Headed out for the day, Capone also dons a white felt fedora with a wide black grosgrain ribbon. Bruno recalled a story to the Sun-Sentinel that found him driving the streets of Chicago with Capone’s former bodyguard, and the two ended up in the basement of one of Capone’s old hat shops where they discovered two white Borsalino hat bodies that bore the initials of a Capone alias. Bruno used these hat bodies to create the hats worn by De Niro in The Untouchables.
Capone’s final outerwear accessory is a pair of large tortoise-framed sunglasses with brown tinted lenses.
Although they may be vintage-inspired, the style of the sunglasses is more 1980s than ’30s as most sunglasses that I’ve seen from the era have had thin wire frames. Luxury eyewear firm Maison Bonnet has introduced a pair of “Al Capone” acetate-framed sunglasses that were evidently inspired by a real pair worn by the gangster in 1941 after his release from Alcatraz.
Like every flashy gangster should, Capone wears a large gold pinky ring on his left hand. The setting is a dark rectangular stone.
How to Get the Look
It’s okay to call a vicious criminal like Al Capone a BAMF when he’s played by a true BAMF like Robert De Niro. In these scenes, De Niro’s tailored attire gives him an authentic degree of coolness that, ironically enough, the real gangster likely never attained.
- Gray silk tailored suit, consisting of
- Single-breasted 1-button jacket with wide peak lapels, welted breast pocket, straight flapped hip pockets
- Single-breasted 6-button vest with two lower welt pockets and notched bottom
- Flat front high-rise trousers with belt loops, straight side pockets, and turn-ups/cuffed bottoms
- White dress shirt with large spread collar, front placket, and double/French cuffs
- Dark silk necktie
- Silver cuff links
- Black leather belt with large silver buckle
- Black calf leather cap-toe balmorals
- Black silk Sulka dress socks
- Silk monogrammed underwear
- White felt Borsalino fedora with black grosgrain ribbon
- Tan camelhair double-breast overcoat with wide peak lapels, dark brown velvet collar, 6×2 button front, welted breast pocket, and flapped hip pockets
- Tortoiseshell-framed sunglasses with brown tinted lenses
- Gold pocket watch on gold chain
- Gold pinky ring with dark rectangular setting
Do Yourself a Favor and…
Buy the movie.
You can get further with a kind word and a gun than you can with just a kind word.

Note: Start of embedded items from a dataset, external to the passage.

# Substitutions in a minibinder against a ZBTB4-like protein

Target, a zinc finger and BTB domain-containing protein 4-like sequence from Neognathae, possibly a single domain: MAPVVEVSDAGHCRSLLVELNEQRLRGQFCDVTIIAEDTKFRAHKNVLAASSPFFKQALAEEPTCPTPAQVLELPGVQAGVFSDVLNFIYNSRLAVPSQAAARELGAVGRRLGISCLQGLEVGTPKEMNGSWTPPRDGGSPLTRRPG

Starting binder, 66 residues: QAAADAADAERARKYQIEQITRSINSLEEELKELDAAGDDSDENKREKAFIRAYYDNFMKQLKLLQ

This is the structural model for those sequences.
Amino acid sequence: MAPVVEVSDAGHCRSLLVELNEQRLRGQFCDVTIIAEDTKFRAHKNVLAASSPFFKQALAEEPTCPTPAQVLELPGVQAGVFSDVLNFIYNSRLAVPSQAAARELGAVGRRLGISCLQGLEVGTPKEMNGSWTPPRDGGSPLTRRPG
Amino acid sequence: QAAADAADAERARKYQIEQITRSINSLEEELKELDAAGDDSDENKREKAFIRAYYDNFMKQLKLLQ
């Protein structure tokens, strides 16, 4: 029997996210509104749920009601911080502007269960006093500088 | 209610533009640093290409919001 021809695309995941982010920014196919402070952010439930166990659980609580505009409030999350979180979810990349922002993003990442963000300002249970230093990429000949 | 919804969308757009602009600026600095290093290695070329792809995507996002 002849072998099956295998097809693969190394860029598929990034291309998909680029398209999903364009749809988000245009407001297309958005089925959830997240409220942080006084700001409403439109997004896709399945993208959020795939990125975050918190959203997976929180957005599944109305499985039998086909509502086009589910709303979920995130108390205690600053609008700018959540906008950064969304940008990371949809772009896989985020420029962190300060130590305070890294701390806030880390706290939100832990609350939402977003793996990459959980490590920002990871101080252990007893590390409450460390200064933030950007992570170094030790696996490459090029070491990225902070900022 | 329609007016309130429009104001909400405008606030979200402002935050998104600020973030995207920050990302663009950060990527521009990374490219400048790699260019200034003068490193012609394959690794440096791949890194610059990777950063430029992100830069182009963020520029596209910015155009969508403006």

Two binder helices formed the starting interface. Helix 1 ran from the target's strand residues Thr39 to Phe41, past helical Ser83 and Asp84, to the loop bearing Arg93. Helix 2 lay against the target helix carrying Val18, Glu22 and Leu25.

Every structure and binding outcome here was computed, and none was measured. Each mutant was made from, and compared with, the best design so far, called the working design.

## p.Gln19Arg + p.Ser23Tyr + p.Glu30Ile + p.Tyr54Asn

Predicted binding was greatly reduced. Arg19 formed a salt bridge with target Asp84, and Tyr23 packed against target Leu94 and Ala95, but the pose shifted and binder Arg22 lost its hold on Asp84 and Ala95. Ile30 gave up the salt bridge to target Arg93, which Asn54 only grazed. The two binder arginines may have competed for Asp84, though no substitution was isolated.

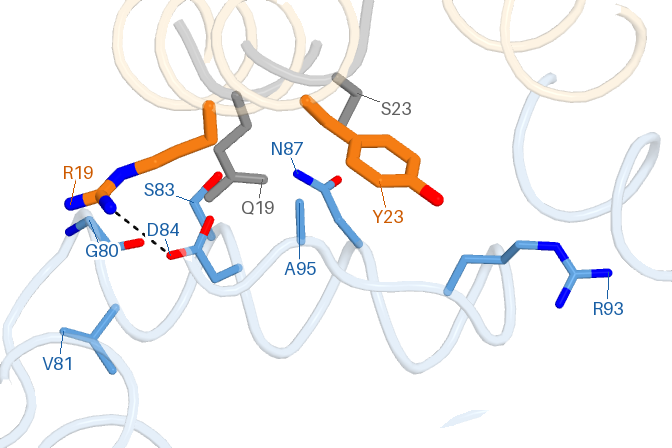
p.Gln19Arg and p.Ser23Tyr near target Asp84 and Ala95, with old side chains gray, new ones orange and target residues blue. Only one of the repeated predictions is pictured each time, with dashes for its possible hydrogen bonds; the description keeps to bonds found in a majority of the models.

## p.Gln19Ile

When we first meet Capone, he is getting a shave from his personal barber at the Lexington Hotel, surrounded by reporters eager to hear every word leaving his mouth. According to IMDB, the barbershop set was filled with a number of actual products like cologne bottles and shaving brushes that had been owned by the real Al Capone.

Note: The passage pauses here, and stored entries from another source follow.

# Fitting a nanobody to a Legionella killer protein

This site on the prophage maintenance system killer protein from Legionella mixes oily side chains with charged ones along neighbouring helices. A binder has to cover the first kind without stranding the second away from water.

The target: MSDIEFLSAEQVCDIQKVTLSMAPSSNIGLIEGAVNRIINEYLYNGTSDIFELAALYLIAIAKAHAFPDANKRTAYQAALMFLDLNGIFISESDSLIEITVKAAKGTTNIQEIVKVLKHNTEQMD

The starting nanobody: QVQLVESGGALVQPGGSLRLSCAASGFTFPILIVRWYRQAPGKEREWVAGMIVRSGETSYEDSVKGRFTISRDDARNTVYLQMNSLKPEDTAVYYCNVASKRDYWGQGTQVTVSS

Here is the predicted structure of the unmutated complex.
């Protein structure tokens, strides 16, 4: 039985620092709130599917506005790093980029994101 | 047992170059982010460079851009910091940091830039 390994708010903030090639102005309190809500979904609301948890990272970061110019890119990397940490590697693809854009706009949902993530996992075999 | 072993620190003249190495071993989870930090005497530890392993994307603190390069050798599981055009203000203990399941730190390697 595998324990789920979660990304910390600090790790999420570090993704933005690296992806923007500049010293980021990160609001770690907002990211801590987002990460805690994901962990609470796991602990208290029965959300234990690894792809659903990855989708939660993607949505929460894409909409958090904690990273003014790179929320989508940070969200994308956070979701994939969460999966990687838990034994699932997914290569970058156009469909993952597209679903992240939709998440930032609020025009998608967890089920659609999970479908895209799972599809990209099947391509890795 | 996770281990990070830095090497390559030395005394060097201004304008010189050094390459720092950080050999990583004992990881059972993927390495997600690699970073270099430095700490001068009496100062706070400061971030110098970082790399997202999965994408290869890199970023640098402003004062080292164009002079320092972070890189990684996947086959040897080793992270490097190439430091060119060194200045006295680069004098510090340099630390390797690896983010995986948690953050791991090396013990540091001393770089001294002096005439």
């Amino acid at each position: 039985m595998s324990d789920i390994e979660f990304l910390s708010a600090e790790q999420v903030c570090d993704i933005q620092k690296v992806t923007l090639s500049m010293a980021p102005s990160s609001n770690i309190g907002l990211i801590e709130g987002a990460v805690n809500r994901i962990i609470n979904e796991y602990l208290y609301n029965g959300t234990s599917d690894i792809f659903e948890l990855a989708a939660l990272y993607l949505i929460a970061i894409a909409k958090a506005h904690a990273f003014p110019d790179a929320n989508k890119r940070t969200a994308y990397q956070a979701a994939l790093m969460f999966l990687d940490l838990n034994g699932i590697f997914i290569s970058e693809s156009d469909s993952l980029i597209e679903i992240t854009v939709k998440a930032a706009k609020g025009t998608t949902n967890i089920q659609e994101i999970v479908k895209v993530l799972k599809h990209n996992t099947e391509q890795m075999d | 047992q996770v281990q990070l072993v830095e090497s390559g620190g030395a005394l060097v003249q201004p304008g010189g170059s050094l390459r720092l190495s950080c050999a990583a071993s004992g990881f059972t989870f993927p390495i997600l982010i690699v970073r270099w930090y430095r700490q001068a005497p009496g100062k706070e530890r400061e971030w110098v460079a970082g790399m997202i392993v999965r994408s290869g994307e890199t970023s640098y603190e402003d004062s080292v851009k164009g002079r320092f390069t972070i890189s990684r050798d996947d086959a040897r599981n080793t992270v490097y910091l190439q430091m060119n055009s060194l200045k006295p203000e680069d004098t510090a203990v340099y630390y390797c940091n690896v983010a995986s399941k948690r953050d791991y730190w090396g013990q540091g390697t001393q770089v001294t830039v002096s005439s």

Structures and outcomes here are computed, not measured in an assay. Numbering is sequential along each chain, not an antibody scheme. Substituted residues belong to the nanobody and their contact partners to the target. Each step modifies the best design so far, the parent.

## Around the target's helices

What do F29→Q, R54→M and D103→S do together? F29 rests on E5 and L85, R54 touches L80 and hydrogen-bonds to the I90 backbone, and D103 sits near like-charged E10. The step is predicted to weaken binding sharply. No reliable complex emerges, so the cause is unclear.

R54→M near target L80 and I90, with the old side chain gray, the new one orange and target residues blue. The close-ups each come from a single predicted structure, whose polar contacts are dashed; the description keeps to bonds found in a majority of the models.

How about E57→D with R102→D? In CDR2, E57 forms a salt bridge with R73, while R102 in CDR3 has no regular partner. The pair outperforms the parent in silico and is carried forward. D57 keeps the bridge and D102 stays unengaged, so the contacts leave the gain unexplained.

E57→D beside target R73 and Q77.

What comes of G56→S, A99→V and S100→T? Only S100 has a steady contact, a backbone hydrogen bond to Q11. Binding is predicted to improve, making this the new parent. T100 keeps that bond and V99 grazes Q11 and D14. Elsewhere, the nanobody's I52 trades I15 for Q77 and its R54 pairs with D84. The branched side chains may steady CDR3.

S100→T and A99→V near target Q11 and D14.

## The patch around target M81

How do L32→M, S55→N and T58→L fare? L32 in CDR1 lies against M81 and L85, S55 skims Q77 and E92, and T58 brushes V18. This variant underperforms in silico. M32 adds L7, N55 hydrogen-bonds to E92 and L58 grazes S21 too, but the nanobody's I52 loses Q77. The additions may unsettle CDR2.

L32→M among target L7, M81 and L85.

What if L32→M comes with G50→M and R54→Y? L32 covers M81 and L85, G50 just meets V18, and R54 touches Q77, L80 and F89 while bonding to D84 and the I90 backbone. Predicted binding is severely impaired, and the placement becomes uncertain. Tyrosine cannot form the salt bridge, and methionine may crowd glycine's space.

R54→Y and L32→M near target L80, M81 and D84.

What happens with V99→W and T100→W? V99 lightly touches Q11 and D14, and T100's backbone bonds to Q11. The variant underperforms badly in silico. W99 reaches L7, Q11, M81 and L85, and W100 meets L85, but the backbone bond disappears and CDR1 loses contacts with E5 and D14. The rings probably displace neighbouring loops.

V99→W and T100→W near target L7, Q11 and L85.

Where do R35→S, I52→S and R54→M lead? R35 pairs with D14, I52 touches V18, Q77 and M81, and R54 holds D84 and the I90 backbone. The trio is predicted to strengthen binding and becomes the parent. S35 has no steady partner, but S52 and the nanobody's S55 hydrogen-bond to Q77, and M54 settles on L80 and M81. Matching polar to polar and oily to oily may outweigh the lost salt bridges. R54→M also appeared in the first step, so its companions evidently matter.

For a great breakdown of the real Capone’s style, check out Gentleman’s Gazette. The Gentleman himself, Sven Raphael Schneider, nicely summarizes the unfortunate fact that Capone knew how to put himself together as a fashionplate of the era:
At the same time he is a good example that it takes more to be a gentleman than just nice clothes. No matter how nice a criminal dresses and how elegant he portrays himself, he will remain a criminal.
According to Schenider’s extensive research, the Capone we see in The Untouchables is outfitted very accurately to his real life counterpart.
I’ve always been a fan of Capone style. I’m recreating the overcoat down to the brown velvet collar. I’ll post it when it’s done.
so how is that overcoat going on? It has been 7 years or so.